> [SOURCE INFORMATION]
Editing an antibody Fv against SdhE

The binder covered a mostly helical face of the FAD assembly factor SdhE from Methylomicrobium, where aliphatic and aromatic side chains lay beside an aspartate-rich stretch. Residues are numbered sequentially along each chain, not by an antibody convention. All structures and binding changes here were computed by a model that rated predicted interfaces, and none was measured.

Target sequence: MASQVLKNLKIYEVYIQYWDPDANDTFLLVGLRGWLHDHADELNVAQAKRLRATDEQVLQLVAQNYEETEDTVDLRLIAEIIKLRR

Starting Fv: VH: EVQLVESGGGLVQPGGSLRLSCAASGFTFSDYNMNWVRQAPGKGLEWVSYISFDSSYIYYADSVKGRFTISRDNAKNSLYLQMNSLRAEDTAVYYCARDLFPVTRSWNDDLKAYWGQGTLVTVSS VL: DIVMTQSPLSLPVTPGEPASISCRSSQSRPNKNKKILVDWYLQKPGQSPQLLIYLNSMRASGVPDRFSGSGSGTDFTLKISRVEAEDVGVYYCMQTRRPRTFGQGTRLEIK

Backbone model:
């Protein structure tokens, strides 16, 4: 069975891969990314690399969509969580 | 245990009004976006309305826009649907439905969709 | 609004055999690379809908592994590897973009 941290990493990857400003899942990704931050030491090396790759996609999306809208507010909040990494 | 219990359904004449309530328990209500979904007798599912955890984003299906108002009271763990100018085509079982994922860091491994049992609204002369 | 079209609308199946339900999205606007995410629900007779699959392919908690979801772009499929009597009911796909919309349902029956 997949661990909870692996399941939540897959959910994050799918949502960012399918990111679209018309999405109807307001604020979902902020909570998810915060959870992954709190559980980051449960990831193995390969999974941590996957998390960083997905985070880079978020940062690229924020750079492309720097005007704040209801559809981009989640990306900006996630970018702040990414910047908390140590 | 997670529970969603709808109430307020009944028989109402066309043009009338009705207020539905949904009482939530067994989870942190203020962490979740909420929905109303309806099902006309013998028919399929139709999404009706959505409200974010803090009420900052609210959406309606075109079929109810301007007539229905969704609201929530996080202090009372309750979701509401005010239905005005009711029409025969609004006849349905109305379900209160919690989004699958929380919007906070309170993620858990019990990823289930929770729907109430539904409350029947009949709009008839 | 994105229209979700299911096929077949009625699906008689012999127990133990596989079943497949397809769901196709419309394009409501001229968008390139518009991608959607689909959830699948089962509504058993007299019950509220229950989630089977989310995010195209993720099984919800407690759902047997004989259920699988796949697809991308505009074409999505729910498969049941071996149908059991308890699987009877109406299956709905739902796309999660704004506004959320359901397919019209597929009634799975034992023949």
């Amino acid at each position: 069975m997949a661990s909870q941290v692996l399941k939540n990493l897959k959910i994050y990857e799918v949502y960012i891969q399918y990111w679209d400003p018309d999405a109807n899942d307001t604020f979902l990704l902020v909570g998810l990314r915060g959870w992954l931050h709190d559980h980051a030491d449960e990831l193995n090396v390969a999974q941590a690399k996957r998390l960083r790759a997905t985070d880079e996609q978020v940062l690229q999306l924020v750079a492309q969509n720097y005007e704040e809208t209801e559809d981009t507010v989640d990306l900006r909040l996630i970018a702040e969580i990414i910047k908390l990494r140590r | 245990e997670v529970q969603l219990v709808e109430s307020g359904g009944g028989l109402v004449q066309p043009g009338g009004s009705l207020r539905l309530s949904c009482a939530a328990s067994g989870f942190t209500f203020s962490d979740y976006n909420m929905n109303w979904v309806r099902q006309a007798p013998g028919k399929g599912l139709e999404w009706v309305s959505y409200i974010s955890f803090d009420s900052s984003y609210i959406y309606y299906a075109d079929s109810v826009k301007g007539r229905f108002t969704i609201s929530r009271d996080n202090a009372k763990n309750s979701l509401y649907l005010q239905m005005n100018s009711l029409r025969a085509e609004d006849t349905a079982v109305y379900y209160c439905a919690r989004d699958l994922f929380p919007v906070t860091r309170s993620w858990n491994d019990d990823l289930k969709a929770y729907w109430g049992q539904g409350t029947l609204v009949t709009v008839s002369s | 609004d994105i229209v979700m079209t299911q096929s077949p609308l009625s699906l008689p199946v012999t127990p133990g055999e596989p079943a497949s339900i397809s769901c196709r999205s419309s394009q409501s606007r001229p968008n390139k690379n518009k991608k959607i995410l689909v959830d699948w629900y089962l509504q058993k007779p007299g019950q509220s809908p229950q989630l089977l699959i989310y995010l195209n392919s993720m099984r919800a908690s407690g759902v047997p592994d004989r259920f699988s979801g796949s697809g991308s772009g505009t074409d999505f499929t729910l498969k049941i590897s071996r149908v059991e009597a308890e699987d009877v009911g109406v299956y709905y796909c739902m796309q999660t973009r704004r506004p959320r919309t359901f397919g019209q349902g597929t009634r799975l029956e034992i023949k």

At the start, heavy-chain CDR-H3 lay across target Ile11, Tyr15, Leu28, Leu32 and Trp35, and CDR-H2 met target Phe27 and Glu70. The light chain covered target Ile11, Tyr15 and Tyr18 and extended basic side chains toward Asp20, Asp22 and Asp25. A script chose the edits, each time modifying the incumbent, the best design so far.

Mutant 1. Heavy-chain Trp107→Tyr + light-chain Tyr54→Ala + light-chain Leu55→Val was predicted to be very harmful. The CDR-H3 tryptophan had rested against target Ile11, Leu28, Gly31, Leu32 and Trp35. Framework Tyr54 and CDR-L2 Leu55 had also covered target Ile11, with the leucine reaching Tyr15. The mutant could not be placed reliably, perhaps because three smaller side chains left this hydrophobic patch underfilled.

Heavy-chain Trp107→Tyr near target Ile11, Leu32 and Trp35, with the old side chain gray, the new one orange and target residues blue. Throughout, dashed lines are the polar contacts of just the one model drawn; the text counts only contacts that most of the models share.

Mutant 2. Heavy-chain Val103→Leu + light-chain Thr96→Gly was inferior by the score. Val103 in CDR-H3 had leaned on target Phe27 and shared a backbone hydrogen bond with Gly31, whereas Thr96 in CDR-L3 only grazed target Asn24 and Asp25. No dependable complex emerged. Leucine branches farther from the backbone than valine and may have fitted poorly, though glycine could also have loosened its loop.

> [INSTRUCTIONS FOR THE TASK]
Read the listing above, then copy every line that includes the string "against".

> [COMPLETED TASK]
Editing an antibody Fv against SdhE
Mutant 1. Heavy-chain Trp107→Tyr + light-chain Tyr54→Ala + light-chain Leu55→Val was predicted to be very harmful. The CDR-H3 tryptophan had rested against target Ile11, Leu28, Gly31, Leu32 and Trp35. Framework Tyr54 and CDR-L2 Leu55 had also covered target Ile11, with the leucine reaching Tyr15. The mutant could not be placed reliably, perhaps because three smaller side chains left this hydrophobic patch underfilled.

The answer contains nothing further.